Health insurers, physicians and accountable care organizations issued recommendations Wednesday outlining what they see as the best ways to boost value-based care initiatives.
The report from the health insurance trade group AHIP, the American Medical Association and the National Association of ACOs focuses on total-cost-of-care contracts, ACOs that typically span three to five years and have demonstrated success improving quality and reducing costs, according to the organizations.
Related: Health insurers retreat from ACO REACH
The Centers for Medicare and Medicaid Services has an ambitious plan to enroll all fee-for-service Medicare enrollees in an ACO or similar arrangements by 2030. Value-based care has gained a smaller foothold in the employer-sponsored insurance, exchange and Medicaid markets.
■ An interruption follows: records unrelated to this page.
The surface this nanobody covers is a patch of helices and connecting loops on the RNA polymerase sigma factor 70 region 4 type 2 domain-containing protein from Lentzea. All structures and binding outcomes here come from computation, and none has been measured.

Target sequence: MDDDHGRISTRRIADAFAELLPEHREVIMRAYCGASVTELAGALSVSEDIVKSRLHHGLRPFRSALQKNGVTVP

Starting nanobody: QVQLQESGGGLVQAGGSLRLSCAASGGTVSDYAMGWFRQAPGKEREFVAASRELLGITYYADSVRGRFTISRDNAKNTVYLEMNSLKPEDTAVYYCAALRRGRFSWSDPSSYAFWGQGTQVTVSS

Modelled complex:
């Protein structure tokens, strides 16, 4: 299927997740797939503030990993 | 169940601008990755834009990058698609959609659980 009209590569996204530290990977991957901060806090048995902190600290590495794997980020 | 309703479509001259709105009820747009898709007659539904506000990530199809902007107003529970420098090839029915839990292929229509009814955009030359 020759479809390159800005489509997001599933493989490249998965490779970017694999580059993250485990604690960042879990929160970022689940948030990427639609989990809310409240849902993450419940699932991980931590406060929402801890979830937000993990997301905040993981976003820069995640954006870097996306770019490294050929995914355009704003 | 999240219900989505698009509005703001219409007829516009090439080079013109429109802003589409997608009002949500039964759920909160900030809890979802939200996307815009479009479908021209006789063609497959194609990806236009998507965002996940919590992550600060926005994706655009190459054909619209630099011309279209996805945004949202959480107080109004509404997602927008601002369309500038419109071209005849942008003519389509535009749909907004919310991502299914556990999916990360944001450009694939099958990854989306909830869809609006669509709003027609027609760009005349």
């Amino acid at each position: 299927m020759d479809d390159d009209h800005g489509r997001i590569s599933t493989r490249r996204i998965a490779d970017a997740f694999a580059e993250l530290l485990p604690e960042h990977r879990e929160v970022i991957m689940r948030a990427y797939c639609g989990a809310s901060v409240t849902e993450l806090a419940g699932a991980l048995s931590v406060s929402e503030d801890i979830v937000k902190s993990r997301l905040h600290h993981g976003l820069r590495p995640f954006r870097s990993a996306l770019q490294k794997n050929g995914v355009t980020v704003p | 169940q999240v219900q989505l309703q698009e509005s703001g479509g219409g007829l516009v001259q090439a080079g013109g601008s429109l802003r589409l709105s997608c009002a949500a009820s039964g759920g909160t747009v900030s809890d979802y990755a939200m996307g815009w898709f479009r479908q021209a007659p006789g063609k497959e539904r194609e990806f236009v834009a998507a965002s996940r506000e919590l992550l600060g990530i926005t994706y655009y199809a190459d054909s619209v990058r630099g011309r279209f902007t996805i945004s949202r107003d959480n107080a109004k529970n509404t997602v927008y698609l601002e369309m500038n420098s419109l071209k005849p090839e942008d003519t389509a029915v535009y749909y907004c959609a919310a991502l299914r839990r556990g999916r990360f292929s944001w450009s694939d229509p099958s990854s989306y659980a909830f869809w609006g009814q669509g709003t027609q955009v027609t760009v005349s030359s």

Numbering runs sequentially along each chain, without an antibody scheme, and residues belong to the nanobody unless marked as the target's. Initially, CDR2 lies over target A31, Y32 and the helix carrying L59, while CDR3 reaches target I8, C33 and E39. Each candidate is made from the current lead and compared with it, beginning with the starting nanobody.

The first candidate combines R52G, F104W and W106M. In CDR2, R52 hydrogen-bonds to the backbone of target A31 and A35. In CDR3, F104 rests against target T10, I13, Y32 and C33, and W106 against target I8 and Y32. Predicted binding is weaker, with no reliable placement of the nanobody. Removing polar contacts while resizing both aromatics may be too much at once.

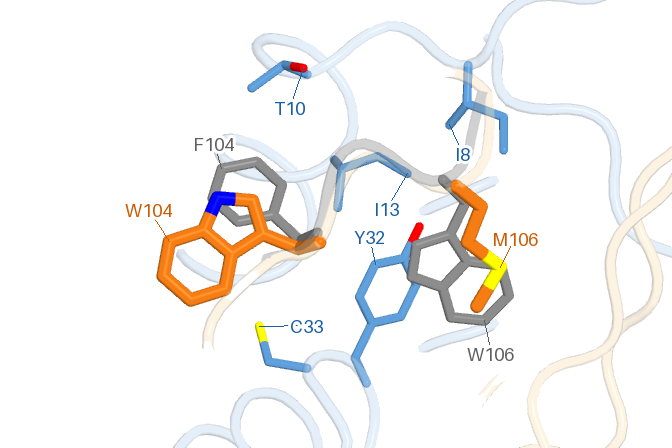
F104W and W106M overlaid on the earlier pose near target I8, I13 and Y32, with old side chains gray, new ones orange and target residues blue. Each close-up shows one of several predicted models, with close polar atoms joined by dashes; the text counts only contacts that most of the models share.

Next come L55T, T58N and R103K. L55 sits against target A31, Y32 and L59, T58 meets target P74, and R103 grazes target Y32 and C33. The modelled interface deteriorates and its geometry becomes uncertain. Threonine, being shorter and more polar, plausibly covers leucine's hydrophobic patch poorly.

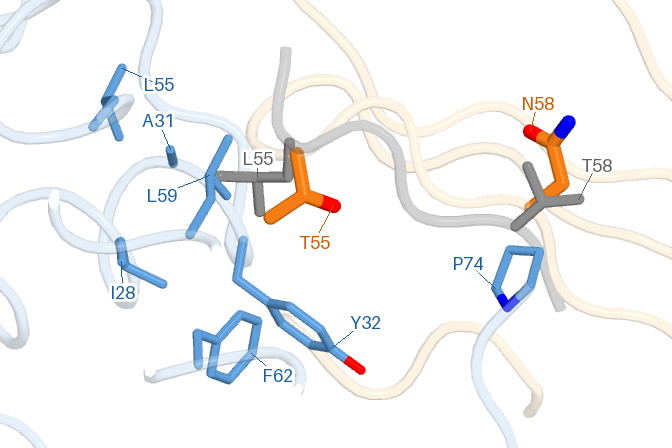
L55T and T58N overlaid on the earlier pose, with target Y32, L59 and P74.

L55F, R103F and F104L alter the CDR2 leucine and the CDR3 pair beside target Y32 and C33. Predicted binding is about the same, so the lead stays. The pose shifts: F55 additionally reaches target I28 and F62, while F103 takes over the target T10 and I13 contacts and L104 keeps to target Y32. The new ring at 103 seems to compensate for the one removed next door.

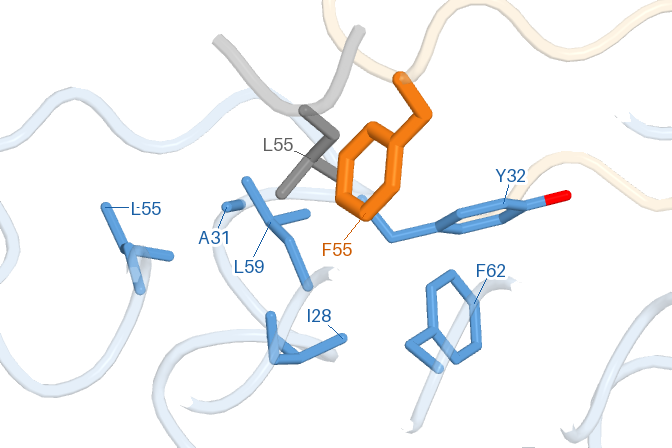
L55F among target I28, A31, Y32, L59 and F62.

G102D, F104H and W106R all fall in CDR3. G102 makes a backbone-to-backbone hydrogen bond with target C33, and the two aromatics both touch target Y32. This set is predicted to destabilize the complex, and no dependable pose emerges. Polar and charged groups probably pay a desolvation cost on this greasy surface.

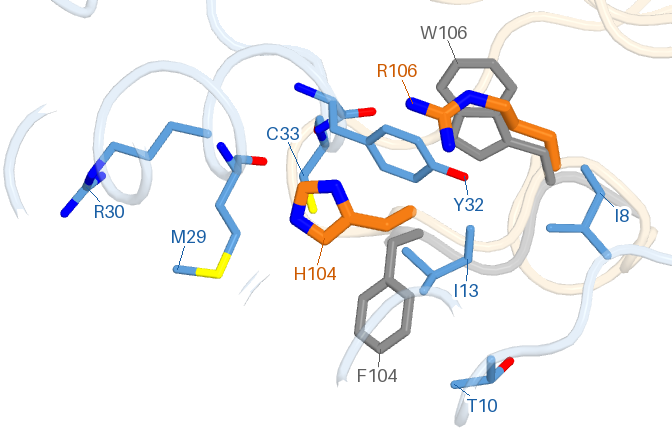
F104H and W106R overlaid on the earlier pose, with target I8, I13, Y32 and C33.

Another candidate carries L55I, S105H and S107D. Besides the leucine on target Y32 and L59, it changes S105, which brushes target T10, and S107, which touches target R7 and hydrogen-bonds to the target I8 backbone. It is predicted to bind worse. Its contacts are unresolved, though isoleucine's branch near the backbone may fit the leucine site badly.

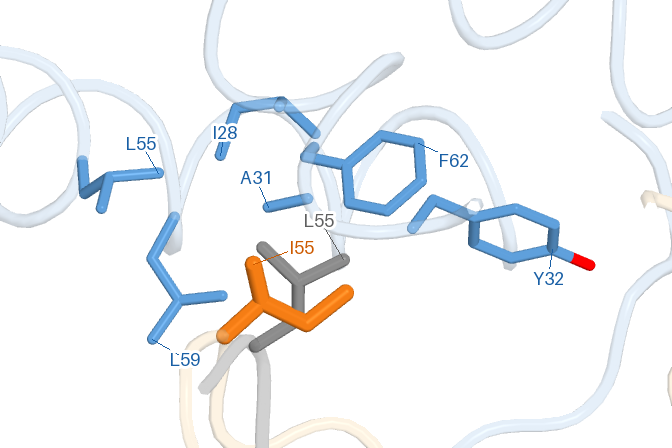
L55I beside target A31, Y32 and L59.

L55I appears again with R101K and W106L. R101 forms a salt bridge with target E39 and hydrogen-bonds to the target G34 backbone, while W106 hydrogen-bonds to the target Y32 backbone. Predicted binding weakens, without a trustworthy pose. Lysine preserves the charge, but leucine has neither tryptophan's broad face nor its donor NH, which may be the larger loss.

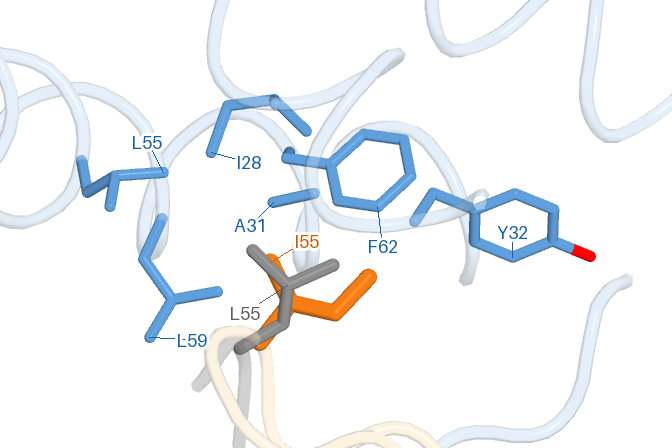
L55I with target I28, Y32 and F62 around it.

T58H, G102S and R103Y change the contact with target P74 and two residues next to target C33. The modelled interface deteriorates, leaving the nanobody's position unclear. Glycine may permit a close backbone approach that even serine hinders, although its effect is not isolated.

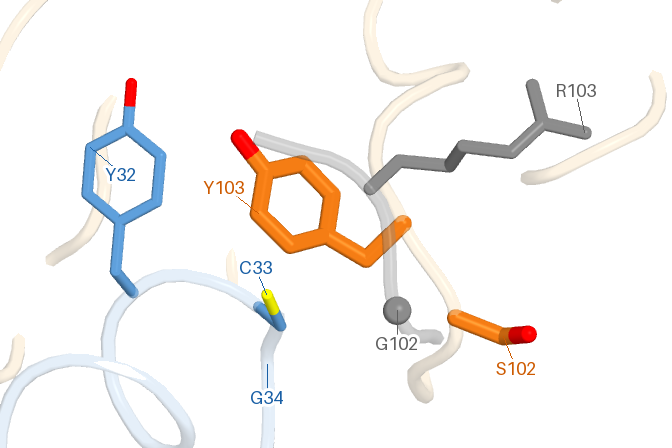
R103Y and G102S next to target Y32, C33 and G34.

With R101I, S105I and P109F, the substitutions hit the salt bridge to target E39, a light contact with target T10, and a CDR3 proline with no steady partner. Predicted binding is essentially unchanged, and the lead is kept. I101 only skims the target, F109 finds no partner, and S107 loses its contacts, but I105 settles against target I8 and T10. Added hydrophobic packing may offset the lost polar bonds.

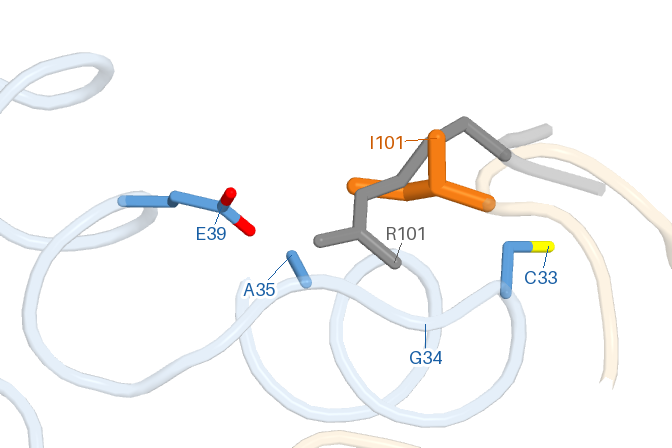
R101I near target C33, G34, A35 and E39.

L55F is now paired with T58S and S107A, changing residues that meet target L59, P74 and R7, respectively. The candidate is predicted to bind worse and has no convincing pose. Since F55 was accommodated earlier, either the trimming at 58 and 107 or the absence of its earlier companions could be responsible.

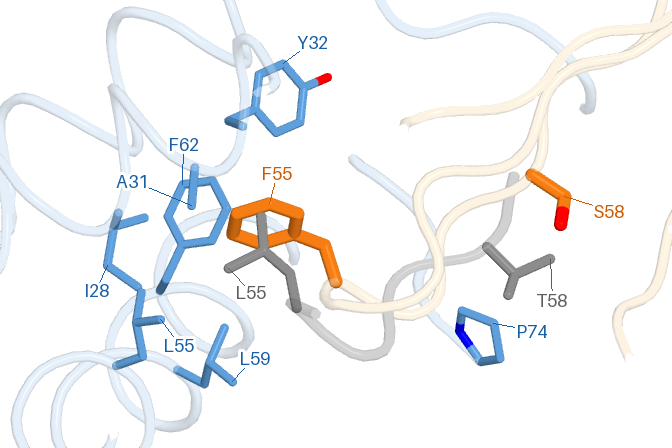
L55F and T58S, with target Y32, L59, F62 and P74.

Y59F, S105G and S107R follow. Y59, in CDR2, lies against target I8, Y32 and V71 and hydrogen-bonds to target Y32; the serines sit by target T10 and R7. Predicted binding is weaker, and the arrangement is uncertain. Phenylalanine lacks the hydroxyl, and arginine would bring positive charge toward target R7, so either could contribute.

To broaden adoption of ACOs in the marketplace, AHIP, the AMA and NAACOS maintain that insurers and providers need to properly attribute patients to the correct providers, predict costs, account for quality investments and determine whether or to what extent participants should carry risk. Regional differences in population health and social and economic factors can also complicate payment models, the report said. AHIP, the AMA and NAACOS issued joint recommendations on data-sharing last year.
Here are five highlights from the AHIP-AMA-NAACOS report on value-based payment:
- ACOs should review claims and assign patients to clinician panels to ensure they are linked to the primary care providers who manage their care.
- Insurers and providers should use historical data to predict costs, guard against unexpected expenses and avoid frequently redefining financial benchmarks when structuring value-based contracts. The Medicare Shared Savings Program's stop-loss program offers a blueprint for how to insulate providers from surprise costs.
- ACOs should fund quality improvement and bonuses, regardless whether payers and providers reduce costs. The Medicare Advantage Star Ratings program provides a framework for what quality measures to prioritize and for how to account for differences in population health.
- Insurers should provide transparent, timely data on providers’ anticipated savings and quality awards and should establish appeals processes for providers. Insurance companies should extend prospective payments to providers new to value-based care or that have fewer resources and should offer provisional settlements to providers, like under ACO REACH.
- Insurers should standardize bonus payment timelines, data-sharing tools and quality metrics for providers across Medicare, Medicaid and commercial plans.